*** Material for this exercise ***
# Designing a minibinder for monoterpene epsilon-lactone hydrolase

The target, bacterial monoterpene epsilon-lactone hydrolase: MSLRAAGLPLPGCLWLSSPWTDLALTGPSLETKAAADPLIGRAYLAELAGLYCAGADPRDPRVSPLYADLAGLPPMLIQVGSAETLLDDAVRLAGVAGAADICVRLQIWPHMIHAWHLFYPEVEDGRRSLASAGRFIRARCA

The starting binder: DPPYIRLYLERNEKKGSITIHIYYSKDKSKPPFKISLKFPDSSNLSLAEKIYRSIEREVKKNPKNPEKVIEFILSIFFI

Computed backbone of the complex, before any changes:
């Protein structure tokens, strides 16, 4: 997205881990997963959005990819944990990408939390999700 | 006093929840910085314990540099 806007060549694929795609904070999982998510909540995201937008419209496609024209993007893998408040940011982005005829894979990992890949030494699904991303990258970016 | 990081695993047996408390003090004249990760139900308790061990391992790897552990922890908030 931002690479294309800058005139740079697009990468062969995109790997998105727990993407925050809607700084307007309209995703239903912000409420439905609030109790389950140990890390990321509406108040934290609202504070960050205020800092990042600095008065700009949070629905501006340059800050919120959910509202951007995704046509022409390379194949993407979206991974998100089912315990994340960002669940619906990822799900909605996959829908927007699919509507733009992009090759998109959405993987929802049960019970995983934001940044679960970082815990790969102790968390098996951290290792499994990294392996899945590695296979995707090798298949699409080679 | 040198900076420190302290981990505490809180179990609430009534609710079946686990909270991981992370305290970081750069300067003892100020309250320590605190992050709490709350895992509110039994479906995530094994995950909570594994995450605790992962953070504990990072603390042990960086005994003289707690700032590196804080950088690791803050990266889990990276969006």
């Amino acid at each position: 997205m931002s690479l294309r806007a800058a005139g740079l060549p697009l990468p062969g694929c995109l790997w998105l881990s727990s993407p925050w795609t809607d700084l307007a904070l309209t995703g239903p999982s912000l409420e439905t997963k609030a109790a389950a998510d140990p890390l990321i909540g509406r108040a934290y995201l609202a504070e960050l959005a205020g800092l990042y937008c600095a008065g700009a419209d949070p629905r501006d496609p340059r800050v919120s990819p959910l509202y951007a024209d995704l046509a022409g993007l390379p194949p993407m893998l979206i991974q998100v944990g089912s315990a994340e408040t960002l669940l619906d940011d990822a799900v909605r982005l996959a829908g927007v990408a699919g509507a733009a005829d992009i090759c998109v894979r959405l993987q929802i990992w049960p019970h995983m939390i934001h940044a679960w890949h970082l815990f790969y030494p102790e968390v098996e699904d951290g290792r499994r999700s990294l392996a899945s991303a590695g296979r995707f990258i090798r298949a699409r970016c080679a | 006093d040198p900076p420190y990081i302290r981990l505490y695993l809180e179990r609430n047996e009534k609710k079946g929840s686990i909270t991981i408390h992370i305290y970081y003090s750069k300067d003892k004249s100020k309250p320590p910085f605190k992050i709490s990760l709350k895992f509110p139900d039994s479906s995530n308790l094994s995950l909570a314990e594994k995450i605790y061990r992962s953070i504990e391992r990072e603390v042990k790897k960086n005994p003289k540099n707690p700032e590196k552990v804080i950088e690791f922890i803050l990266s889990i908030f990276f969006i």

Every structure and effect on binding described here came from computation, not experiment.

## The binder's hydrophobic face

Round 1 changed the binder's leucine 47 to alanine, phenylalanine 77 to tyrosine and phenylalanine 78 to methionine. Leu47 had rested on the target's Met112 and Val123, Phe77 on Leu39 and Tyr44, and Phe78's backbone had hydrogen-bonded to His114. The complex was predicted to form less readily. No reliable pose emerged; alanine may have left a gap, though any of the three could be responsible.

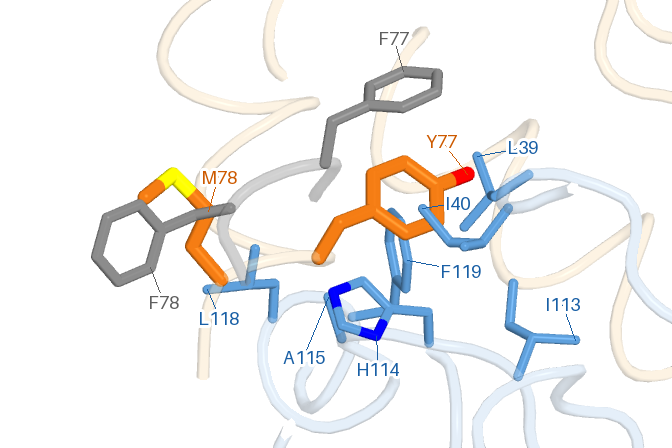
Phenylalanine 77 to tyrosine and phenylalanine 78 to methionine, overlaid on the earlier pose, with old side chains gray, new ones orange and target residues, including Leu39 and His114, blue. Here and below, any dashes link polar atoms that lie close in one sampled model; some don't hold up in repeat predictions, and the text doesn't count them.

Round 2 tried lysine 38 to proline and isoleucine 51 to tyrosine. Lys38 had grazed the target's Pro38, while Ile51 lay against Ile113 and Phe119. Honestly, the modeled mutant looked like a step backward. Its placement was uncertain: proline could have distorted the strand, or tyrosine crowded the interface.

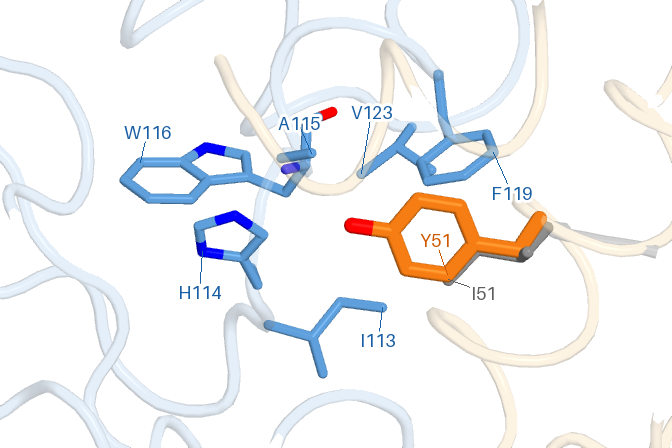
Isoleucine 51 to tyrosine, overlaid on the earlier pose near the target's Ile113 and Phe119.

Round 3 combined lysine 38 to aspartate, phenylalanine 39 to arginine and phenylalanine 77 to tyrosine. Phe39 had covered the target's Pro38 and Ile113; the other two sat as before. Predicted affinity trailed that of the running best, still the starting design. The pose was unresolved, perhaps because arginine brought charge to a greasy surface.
*** End of Material for this exercise ***
§ About this exercise:
Lines in the material above that include the string "monoterpene" should be listed.

§ Expected answer:
# Designing a minibinder for monoterpene epsilon-lactone hydrolase
The target, bacterial monoterpene epsilon-lactone hydrolase: MSLRAAGLPLPGCLWLSSPWTDLALTGPSLETKAAADPLIGRAYLAELAGLYCAGADPRDPRVSPLYADLAGLPPMLIQVGSAETLLDDAVRLAGVAGAADICVRLQIWPHMIHAWHLFYPEVEDGRRSLASAGRFIRARCA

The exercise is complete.